System Size Calculator

Marine Air Conditioning Capacity Calculator

Marine A/C System Size Calculator

Average length (ft)

Average width (ft)

Average height (ft)

Location to cool

Climate

Sun exposure

I have read the How to Use Guide and understand that this calculator provides general estimates only. I acknowledge that final system sizing is my responsibility, and that MarinAire is not responsible for system selection, performance, or satisfaction based on calculator results.

Please confirm that you have read and understand this notice before calculating.

How to Use

Important

This tool provides a general estimate only based on industry rules of thumb for typical marine cabin spaces. Actual BTU requirements vary depending on insulation, windows, heat-producing equipment, airflow, occupancy, and operating conditions. Final system sizing should be verified by a qualified marine HVAC technician.

The customer is solely responsible for selecting the appropriate system size for their vessel and comfort preferences. We do not guarantee performance, satisfaction, or suitability based on calculator results and assume no responsibility for system selection decisions made using this tool.

Step 1: Measure the enclosed space only. Measure the cabin/enclosed area you want to cool—do not include cockpits, open decks, engine rooms, or the boat’s overall length/beam.

Step 2: Use average dimensions. Measure the longest and shortest points and calculate the average. Example: width is 7 ft at the sole and 9 ft at the ceiling → (7 + 9) ÷ 2 = 8 ft.

Step 3: Choose location, climate, and sun exposure. If your boat is used in multiple areas, select the warmest climate and highest sun exposure it typically experiences.

Standard Industry Ballpark Figures

You can use these common rules of thumb to estimate marine A/C capacity. (Shown as BTU per cubic foot, with a rough BTU per square foot equivalent.)

10–12 BTU/ft³ (~60 BTU/ft²)

Best for cabins used mostly at night with minimal sunlight (typical below-deck sleeping areas).
14 BTU/ft³ (~90 BTU/ft²)

A standard baseline for most cabin areas with some windows and shading.
16–19 BTU/ft³ (~120 BTU/ft²)

For sunny spaces like pilothouses/helms with large windows and direct sun exposure.

Location to Cool (Examples)

Below Deck

Enclosed cabins below the main deck (staterooms/berths). Typically lower sun exposure and often used after sunset. These spaces usually need fewer BTU per cubic foot than areas with large windows and direct sun.

Mid Deck

Typical main-cabin living areas with moderate sunlight and mixed use. This is a good “standard cabin” category for many boats.

Above Deck / Pilothouse

Helm/pilothouse/bridge areas with large windows and direct sun exposure. These spaces often have the highest heat gain and may require higher BTU per cubic foot.

Climate (How to Choose)

Temperate

Mild conditions with less extreme heat.
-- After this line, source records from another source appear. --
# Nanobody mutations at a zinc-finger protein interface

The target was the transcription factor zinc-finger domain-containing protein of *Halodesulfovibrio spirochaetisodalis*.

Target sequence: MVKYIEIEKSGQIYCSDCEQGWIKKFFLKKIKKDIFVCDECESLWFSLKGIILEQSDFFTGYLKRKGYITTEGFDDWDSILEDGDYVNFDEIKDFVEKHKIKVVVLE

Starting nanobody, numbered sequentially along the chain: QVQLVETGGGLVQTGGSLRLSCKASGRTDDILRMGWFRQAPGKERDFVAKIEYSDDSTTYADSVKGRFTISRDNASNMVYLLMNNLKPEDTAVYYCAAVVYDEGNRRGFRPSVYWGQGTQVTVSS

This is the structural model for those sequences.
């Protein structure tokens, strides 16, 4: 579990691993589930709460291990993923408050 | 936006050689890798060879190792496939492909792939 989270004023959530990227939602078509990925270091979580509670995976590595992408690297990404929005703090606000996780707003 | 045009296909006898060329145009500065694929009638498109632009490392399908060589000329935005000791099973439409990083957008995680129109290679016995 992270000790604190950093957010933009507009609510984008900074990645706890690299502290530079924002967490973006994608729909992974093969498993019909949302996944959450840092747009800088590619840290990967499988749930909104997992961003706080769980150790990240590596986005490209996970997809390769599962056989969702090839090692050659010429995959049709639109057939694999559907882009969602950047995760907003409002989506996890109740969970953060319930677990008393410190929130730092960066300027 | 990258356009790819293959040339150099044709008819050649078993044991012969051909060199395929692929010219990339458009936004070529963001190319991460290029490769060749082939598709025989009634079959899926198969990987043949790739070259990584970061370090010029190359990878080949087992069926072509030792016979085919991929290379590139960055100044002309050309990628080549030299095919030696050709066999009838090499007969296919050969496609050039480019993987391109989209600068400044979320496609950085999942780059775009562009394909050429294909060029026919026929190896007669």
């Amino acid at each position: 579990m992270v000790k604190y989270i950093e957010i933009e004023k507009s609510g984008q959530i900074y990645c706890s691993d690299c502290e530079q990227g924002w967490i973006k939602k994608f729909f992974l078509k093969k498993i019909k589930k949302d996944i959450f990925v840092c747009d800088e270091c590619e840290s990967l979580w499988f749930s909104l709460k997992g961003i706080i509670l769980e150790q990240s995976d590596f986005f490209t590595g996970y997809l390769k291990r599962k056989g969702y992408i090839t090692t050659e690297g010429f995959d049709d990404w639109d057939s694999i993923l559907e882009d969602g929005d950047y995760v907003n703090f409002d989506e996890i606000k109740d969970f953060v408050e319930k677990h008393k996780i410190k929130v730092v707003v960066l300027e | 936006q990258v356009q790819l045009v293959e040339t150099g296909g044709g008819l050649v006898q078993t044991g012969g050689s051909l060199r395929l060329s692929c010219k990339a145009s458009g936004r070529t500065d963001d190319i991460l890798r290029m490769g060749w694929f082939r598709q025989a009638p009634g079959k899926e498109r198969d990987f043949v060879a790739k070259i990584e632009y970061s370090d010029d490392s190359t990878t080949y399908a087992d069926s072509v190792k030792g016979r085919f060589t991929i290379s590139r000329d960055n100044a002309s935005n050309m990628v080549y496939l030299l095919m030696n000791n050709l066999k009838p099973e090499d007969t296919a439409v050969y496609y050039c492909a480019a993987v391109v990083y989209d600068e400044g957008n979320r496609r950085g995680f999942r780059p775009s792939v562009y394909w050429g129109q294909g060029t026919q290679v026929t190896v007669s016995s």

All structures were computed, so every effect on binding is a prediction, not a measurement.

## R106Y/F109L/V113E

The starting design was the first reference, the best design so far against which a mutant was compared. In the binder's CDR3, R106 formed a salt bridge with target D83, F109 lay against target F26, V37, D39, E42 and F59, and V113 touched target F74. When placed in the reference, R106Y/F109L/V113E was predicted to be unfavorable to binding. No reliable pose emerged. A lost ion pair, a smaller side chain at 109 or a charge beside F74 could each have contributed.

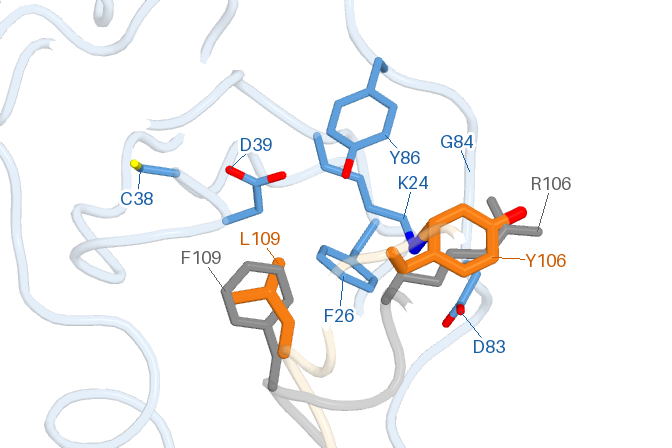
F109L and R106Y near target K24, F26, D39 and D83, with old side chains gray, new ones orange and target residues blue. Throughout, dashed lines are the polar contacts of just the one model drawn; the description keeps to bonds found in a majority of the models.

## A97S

Choose this when A/C demand is lower and evenings typically cool down. Mild summers, lower humidity. Typical highs: ~70–85°F A/C used occasionally

Moderate

Regular warm-weather use where A/C is commonly needed. Choose this for consistently warm regions that are not extreme year-round. Warm summers, moderate humidity. Typical highs: ~80–95°F | A/C used regularly

Tropical

Hot, humid environments with intense sun exposure where A/C may run continuously. Choose this for South Florida/Caribbean/Gulf-style conditions. Typical highs: 90°F+

If you cruise in multiple regions: select the warmest typical conditions.
Still unsure: choose the more demanding option or consult a qualified marine HVAC technician.

Why Oversizing Is Not Always Better

If the marine air conditioner is substantially oversized, the following issues may occur:

Unnecessary energy use: power is wasted without improving comfort.
Higher equipment cost: the unit may cost more than required.
Higher installation cost: larger units often require larger ductwork, a bigger pump, and heavier-gauge power wiring.
More frequent compressor cycling: short on/off cycling can increase wear and reduce compressor life expectancy.
Poor humidity removal: the unit may not run long enough to remove moisture properly, and humidity may remain high (or even feel worse).
Less comfort: rapid temperature swings can be disruptive—especially while sleeping—and may cause discomfort.